这时,军人踢门的声音已经到了二楼,不时传来怒吼和打骂声,孙济紧张得气都要喘不过来了,他的手颠抖着将信管绑在鸽腿上,其中一支信管他绑了几次都没有绑好,鸽子吃痛还啄他的手,这时,脚步声已经上了三楼,外面有人在恶狠狠大喊:“所有的人都统统到街上集中,违令者杀无赦!”
“砰!”地一声巨响,隔壁门已经被踢开了,这一瞬间,孙济绑好了信管,他一个箭步冲到侧窗,一把拉开了笼盖,两只鸽子犹豫了一下,却没有飞出。
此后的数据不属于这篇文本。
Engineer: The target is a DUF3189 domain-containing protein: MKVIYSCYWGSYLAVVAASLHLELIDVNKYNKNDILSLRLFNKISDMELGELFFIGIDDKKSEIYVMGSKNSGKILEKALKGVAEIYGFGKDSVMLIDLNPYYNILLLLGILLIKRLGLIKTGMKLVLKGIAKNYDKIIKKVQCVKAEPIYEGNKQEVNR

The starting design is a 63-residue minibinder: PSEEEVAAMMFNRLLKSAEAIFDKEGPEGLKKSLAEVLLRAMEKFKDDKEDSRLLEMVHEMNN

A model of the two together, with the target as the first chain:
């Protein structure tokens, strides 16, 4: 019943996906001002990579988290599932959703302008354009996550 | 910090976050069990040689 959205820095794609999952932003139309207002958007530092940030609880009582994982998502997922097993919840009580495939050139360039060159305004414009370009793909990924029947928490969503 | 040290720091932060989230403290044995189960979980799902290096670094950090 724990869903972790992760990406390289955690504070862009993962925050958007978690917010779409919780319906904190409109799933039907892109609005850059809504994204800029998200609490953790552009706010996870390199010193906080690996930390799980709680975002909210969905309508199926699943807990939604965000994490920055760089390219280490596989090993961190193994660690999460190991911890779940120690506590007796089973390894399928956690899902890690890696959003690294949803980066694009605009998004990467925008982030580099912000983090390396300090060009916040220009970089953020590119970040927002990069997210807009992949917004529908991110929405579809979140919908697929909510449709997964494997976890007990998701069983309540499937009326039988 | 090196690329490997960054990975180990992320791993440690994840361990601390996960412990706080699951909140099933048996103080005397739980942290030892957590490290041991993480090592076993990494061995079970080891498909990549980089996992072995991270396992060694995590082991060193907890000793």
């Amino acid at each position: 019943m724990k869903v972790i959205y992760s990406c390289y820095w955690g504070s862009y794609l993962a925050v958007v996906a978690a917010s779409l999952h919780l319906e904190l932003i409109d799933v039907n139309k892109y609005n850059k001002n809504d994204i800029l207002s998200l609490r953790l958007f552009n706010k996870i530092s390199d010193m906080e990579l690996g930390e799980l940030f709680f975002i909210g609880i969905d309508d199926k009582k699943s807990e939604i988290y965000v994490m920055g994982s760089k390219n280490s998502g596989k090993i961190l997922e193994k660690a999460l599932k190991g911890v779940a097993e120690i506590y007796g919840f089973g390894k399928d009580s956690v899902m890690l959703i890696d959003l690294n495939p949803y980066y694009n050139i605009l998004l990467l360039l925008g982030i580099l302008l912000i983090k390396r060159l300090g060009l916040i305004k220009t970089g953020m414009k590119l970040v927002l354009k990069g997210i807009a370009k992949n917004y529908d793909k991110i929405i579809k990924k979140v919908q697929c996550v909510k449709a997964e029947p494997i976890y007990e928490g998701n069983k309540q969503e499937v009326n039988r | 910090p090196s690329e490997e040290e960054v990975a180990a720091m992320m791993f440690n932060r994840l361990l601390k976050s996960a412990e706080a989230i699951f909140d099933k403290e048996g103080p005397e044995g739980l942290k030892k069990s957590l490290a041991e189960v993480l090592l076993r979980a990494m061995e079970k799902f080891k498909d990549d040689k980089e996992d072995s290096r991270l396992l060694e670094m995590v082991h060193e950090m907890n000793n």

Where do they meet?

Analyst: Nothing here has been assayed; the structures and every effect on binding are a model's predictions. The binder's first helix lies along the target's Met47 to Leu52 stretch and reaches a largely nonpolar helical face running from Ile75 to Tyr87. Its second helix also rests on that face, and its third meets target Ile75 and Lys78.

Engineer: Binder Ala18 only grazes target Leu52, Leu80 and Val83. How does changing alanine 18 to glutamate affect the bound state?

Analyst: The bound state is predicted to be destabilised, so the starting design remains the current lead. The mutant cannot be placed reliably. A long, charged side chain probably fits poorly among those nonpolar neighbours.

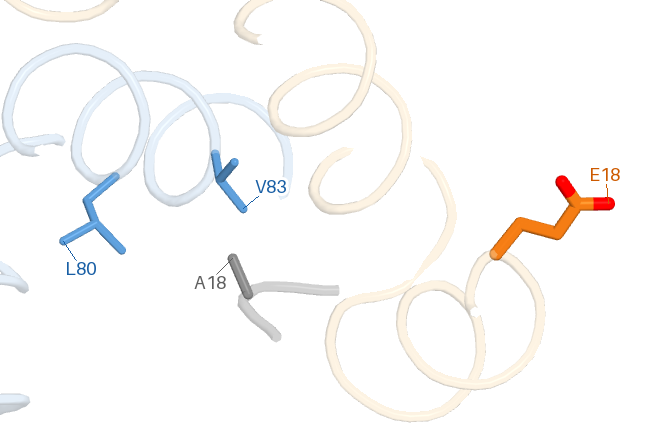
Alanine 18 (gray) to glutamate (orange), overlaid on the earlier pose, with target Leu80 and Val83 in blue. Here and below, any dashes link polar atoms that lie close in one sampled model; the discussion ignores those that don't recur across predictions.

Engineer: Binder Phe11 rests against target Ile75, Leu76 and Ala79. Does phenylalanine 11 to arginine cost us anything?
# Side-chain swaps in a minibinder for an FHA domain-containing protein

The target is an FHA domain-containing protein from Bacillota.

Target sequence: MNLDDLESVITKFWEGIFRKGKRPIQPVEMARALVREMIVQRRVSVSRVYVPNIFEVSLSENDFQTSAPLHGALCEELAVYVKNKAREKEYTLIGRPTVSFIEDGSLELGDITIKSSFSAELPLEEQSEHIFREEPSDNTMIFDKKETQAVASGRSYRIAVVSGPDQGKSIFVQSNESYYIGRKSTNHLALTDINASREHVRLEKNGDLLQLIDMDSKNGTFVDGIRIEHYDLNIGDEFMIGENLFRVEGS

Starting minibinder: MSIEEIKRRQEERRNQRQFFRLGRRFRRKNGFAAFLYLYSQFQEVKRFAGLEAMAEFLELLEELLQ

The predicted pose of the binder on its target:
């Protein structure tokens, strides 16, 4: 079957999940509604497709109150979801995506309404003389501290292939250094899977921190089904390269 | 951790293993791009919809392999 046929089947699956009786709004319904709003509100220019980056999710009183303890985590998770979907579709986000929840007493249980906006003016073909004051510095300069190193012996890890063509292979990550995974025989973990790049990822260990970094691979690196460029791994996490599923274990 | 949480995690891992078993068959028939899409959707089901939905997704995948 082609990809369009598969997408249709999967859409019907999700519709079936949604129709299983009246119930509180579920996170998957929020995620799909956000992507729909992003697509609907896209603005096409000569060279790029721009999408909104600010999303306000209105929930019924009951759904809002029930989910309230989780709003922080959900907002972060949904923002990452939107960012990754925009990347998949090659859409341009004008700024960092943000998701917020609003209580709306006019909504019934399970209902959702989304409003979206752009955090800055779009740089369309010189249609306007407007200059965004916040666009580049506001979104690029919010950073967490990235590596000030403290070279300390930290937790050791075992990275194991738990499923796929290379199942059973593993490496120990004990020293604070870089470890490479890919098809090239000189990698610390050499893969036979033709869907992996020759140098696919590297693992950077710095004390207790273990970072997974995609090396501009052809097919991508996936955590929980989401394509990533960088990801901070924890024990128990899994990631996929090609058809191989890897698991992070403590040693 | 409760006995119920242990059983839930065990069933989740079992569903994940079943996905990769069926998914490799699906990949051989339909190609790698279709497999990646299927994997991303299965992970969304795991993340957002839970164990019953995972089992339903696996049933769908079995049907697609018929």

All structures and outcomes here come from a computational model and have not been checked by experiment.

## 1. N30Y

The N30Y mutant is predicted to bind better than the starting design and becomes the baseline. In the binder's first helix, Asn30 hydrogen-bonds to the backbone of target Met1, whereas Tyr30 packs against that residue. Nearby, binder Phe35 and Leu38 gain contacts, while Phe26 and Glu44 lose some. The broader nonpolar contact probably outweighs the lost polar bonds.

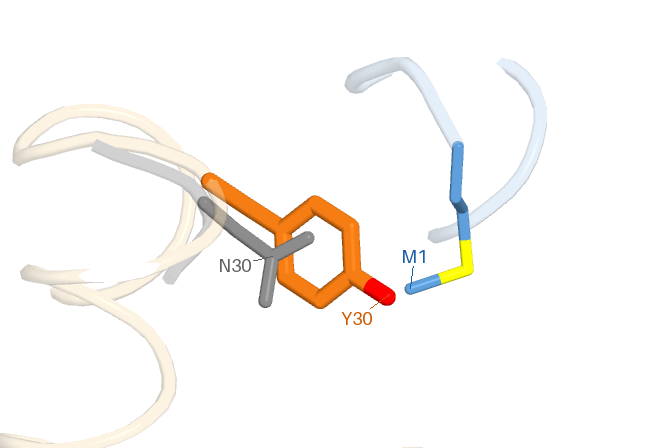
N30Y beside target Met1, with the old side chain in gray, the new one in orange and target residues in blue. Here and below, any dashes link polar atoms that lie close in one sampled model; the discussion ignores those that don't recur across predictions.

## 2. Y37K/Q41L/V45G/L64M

大门“砰”地传来一声巨响,剧烈地晃动一下,但没有被踢开,在这千钩一发之际,孙济心生急智,一甩手将鸽笼扔了出去,大门轰地被踢开了,冲进来五六名军士,孙济刷地转过身,举起了双手,几名军士迅速搜查了一遍房间,从床下拉出了他的箱子,他们打开看了看,见钱物都在,一人便用刀指着他凶狠的喝道:“立刻出去集中!慢一步我杀了你。”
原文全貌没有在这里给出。